Your goal: Line by line, output everything from the one that contains "A55T with target R98, E99, A102 and M103." through the end of the material below, exactly as written and with no pictures.

Given data:

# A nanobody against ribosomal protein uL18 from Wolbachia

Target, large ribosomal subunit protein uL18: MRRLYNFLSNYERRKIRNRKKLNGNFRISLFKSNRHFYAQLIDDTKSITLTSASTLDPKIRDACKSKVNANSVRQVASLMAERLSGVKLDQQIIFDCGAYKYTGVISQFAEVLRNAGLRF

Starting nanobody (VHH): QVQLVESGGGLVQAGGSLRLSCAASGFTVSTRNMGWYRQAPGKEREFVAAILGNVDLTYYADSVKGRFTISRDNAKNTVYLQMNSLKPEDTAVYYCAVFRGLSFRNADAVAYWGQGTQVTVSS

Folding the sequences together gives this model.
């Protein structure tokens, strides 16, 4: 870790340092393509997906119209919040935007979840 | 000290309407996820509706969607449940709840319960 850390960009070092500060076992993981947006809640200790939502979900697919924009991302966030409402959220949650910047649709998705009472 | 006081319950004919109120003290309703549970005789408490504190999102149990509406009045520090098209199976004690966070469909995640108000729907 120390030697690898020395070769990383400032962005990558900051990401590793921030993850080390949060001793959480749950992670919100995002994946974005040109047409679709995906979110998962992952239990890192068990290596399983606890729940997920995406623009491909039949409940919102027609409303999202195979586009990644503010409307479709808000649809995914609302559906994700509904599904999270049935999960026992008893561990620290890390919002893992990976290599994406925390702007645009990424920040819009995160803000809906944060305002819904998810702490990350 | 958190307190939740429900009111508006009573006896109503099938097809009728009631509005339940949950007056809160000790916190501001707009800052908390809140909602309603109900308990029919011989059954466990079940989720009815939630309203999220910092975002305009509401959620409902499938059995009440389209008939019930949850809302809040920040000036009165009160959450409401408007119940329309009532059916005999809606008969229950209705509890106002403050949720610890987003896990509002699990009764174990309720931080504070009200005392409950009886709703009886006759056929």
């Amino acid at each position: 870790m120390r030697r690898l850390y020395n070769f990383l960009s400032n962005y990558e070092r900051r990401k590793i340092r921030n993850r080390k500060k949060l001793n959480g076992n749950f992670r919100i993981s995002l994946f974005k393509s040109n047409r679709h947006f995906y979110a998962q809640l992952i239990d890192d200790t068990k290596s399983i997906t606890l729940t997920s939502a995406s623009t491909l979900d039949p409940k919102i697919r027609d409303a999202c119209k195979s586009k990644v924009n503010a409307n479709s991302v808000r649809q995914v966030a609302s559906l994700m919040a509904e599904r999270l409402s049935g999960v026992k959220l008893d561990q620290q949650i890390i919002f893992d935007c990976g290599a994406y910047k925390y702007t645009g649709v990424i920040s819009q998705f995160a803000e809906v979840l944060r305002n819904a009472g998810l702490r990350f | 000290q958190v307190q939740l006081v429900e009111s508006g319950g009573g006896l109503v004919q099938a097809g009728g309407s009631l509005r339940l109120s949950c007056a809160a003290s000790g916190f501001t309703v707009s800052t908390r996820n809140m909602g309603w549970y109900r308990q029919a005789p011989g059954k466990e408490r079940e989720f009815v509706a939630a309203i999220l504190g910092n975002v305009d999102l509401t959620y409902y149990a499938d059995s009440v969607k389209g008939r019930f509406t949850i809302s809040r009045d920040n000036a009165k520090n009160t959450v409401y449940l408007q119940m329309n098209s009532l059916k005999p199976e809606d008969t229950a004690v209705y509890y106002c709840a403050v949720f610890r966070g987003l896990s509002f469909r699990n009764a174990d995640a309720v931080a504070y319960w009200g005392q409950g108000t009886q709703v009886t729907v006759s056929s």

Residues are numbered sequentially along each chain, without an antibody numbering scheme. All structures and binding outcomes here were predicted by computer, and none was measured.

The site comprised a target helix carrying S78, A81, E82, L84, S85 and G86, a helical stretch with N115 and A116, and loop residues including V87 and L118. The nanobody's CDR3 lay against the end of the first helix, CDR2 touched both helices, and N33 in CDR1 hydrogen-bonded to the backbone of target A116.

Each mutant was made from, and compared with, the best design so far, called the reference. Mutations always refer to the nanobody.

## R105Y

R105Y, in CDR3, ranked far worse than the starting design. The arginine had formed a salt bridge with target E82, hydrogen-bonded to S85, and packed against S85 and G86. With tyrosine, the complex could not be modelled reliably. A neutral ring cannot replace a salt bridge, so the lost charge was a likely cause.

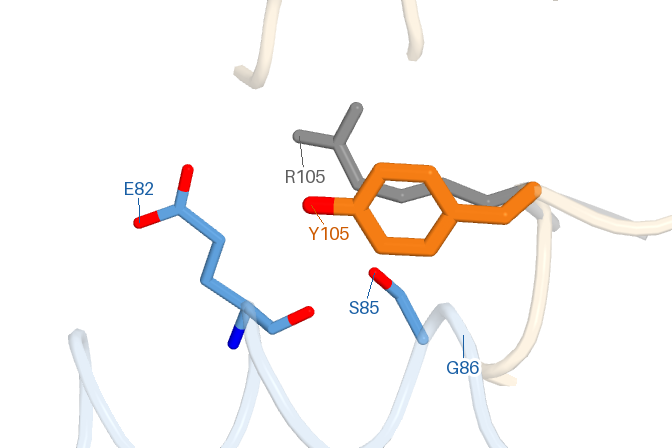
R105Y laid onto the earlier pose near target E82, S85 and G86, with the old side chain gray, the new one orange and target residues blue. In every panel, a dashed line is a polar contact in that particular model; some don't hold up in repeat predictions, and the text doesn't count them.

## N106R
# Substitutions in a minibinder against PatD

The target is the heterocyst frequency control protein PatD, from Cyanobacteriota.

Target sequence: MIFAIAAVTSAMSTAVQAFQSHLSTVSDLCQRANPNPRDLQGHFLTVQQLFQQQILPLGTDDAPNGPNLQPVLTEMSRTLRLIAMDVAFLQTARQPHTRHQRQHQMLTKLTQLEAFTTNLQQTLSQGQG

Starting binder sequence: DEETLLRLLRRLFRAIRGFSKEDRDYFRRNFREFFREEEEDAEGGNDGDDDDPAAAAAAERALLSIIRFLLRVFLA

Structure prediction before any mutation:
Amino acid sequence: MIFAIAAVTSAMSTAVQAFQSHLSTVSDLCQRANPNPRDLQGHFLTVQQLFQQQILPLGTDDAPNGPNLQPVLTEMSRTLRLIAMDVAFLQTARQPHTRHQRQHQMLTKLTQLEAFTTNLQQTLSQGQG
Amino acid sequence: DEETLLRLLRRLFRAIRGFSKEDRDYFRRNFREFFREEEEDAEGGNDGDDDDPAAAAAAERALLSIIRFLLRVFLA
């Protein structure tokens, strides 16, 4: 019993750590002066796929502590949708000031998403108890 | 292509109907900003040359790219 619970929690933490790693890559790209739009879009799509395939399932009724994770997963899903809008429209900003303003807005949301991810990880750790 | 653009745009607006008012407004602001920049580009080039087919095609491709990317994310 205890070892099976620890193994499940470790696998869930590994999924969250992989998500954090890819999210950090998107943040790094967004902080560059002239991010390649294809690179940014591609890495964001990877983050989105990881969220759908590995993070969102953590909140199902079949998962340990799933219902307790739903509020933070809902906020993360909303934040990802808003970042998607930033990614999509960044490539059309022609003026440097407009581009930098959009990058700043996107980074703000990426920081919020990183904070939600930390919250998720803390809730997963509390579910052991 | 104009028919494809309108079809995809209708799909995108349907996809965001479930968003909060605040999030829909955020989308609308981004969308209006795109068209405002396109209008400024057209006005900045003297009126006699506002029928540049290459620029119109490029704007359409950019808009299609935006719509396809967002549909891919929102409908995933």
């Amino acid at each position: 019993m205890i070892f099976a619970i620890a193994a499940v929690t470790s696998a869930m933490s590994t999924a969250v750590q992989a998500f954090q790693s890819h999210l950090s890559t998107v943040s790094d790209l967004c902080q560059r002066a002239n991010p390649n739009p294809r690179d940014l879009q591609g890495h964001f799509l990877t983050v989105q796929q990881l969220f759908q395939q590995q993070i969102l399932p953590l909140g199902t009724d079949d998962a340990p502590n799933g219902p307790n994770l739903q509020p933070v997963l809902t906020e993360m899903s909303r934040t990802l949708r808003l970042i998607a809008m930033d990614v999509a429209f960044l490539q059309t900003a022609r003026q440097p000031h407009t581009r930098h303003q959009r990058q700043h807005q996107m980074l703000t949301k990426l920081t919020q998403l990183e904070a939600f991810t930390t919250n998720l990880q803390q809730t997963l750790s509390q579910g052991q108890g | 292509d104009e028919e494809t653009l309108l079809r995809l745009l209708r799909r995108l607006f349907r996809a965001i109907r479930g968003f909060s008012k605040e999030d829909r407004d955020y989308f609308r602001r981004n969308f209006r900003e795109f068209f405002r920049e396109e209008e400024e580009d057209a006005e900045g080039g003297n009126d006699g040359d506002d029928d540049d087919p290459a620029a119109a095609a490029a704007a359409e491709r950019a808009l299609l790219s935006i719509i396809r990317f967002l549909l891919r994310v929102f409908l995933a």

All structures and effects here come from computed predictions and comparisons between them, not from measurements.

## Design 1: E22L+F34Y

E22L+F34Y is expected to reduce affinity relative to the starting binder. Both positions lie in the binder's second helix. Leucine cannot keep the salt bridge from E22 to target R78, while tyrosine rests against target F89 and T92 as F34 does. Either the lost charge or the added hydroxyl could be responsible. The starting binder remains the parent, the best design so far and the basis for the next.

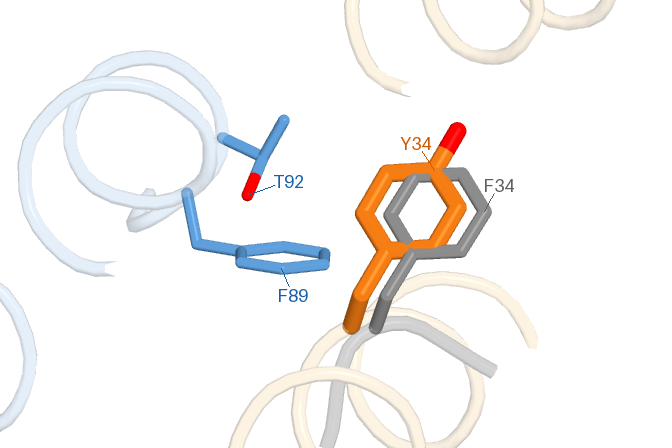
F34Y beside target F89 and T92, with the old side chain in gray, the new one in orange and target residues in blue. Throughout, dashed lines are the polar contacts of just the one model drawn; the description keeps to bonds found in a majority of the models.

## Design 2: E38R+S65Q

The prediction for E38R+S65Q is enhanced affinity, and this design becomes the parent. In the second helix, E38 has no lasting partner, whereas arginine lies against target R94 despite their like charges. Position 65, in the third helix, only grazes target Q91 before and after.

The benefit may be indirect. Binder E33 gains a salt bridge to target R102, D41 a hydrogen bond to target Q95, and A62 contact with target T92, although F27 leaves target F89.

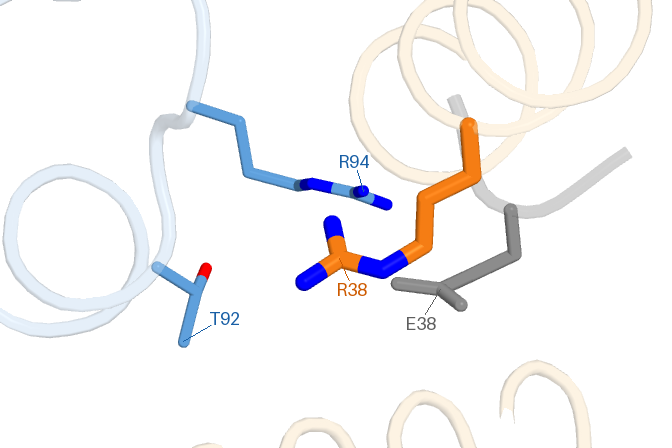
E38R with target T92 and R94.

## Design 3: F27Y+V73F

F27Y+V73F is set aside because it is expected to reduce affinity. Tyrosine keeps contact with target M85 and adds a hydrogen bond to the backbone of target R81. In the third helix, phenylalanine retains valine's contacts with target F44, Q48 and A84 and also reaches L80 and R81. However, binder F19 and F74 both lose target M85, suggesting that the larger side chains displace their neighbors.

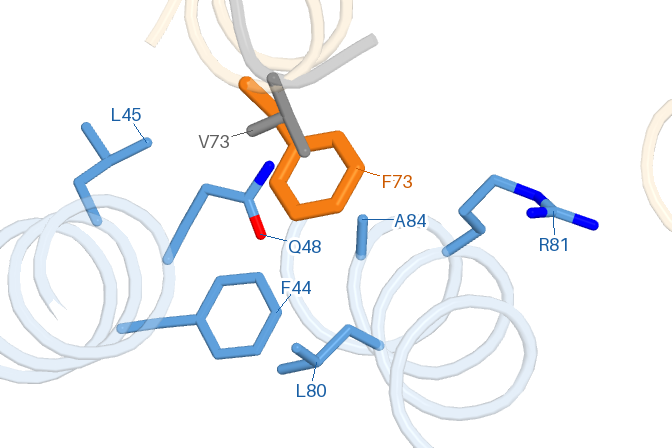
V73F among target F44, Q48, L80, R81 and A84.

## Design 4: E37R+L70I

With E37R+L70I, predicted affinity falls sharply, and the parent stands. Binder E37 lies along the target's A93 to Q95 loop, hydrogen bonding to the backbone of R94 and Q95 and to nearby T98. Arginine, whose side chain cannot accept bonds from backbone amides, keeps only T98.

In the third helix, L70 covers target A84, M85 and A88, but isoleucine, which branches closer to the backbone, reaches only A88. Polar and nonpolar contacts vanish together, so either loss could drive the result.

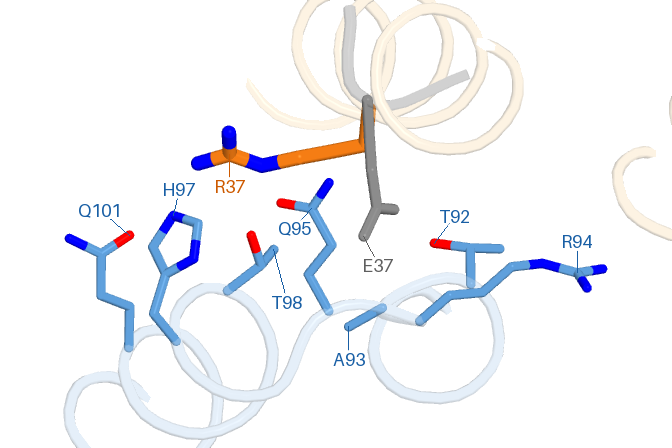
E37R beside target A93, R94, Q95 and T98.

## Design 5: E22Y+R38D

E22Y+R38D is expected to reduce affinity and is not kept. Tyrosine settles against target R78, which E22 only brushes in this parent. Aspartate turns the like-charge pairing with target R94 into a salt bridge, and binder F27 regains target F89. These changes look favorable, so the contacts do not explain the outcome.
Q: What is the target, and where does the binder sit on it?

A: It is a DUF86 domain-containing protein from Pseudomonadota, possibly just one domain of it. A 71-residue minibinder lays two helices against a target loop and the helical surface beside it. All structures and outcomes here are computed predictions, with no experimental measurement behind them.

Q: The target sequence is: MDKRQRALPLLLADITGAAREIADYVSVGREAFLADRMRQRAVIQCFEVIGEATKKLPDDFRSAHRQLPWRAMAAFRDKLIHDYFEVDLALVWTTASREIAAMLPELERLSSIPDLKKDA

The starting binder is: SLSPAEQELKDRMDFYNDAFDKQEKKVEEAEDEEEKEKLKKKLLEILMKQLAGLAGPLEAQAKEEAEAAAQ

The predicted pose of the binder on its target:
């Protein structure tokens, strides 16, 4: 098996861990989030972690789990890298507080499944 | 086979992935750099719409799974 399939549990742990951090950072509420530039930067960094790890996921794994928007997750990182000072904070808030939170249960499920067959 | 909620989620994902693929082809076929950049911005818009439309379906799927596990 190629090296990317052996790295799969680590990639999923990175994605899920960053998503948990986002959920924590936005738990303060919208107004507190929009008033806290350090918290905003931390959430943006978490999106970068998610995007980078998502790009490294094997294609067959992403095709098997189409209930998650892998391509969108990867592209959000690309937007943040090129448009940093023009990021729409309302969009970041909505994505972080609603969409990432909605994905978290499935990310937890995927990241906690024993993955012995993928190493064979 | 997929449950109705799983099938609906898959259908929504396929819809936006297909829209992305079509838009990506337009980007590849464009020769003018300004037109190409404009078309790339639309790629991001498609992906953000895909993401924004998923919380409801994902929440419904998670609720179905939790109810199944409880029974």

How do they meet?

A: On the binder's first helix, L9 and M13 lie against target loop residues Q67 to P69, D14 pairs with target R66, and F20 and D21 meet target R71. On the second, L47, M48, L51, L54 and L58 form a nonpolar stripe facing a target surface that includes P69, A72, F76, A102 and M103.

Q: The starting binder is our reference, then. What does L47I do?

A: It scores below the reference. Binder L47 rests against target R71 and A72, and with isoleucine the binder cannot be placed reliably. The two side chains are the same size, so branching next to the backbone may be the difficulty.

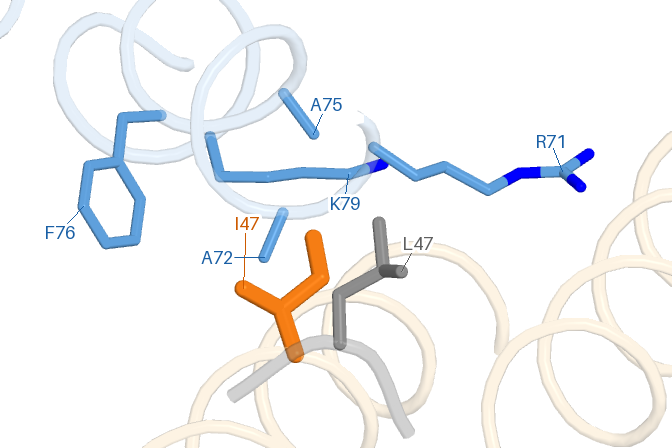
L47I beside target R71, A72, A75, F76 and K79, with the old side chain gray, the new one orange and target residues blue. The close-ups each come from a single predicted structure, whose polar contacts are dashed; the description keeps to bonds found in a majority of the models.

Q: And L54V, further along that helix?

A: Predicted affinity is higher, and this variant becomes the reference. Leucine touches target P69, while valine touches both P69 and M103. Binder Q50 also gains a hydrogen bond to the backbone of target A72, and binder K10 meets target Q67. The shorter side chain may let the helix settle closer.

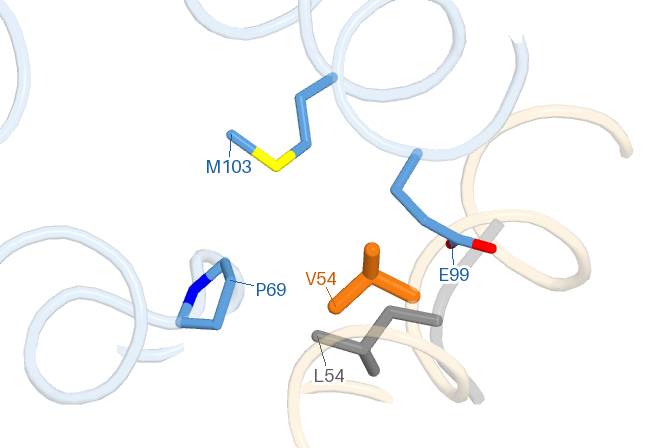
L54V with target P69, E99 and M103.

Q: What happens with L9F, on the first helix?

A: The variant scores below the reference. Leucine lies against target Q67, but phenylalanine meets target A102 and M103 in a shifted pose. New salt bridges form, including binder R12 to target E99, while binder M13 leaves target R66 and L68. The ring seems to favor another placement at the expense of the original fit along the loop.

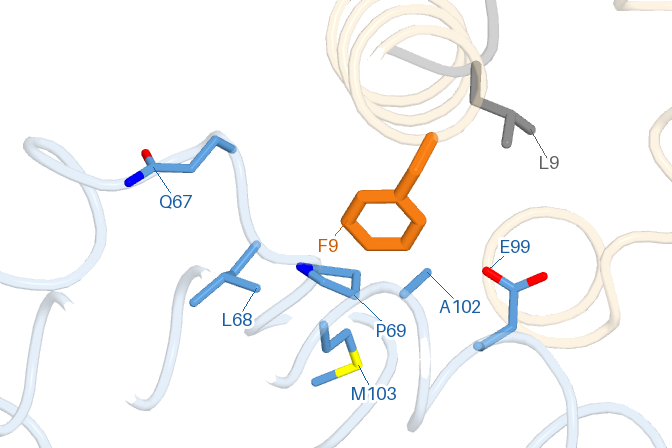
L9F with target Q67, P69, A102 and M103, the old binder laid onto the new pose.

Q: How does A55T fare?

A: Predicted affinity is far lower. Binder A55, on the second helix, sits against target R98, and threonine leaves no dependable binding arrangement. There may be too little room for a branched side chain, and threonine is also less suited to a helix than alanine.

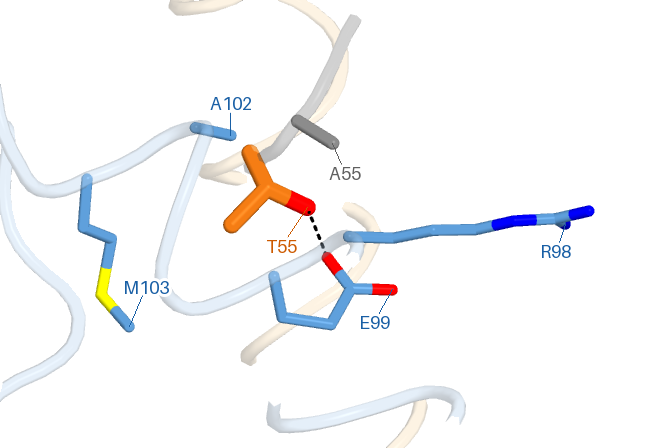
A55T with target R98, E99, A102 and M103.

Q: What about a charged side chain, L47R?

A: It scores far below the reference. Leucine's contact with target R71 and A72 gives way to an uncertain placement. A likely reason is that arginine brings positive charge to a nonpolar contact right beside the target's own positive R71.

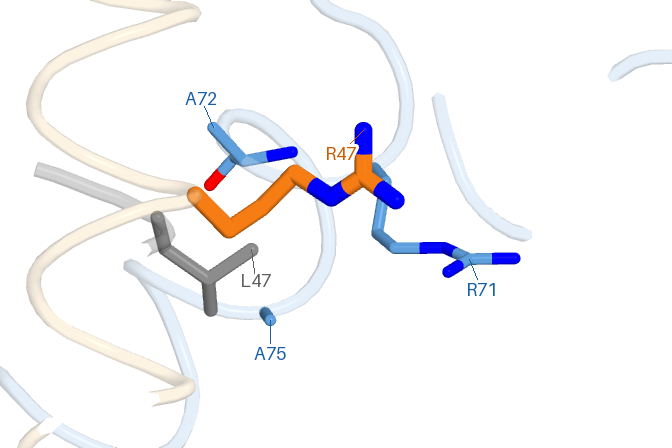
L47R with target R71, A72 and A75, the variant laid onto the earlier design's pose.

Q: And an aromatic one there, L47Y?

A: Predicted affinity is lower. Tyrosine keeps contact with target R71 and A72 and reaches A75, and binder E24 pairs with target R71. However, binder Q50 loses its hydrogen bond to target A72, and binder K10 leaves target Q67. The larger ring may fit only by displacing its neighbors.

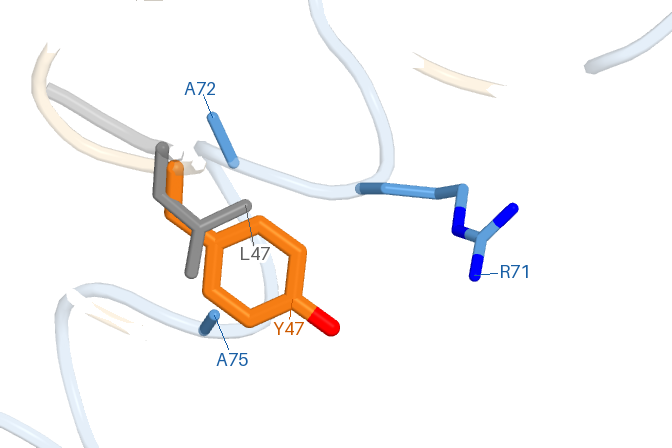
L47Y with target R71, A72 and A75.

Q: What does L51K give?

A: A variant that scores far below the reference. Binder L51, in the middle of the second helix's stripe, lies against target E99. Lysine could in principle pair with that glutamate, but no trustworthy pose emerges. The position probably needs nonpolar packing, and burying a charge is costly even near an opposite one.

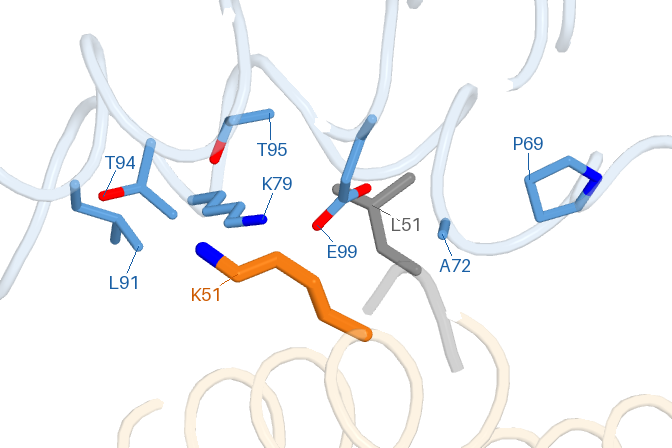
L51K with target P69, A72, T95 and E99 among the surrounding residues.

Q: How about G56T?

Answer for this exercise:
A55T with target R98, E99, A102 and M103.

Q: What about a charged side chain, L47R?

A: It scores far below the reference. Leucine's contact with target R71 and A72 gives way to an uncertain placement. A likely reason is that arginine brings positive charge to a nonpolar contact right beside the target's own positive R71.

L47R with target R71, A72 and A75, the variant laid onto the earlier design's pose.

Q: And an aromatic one there, L47Y?

A: Predicted affinity is lower. Tyrosine keeps contact with target R71 and A72 and reaches A75, and binder E24 pairs with target R71. However, binder Q50 loses its hydrogen bond to target A72, and binder K10 leaves target Q67. The larger ring may fit only by displacing its neighbors.

L47Y with target R71, A72 and A75.

Q: What does L51K give?

A: A variant that scores far below the reference. Binder L51, in the middle of the second helix's stripe, lies against target E99. Lysine could in principle pair with that glutamate, but no trustworthy pose emerges. The position probably needs nonpolar packing, and burying a charge is costly even near an opposite one.

L51K with target P69, A72, T95 and E99 among the surrounding residues.

Q: How about G56T?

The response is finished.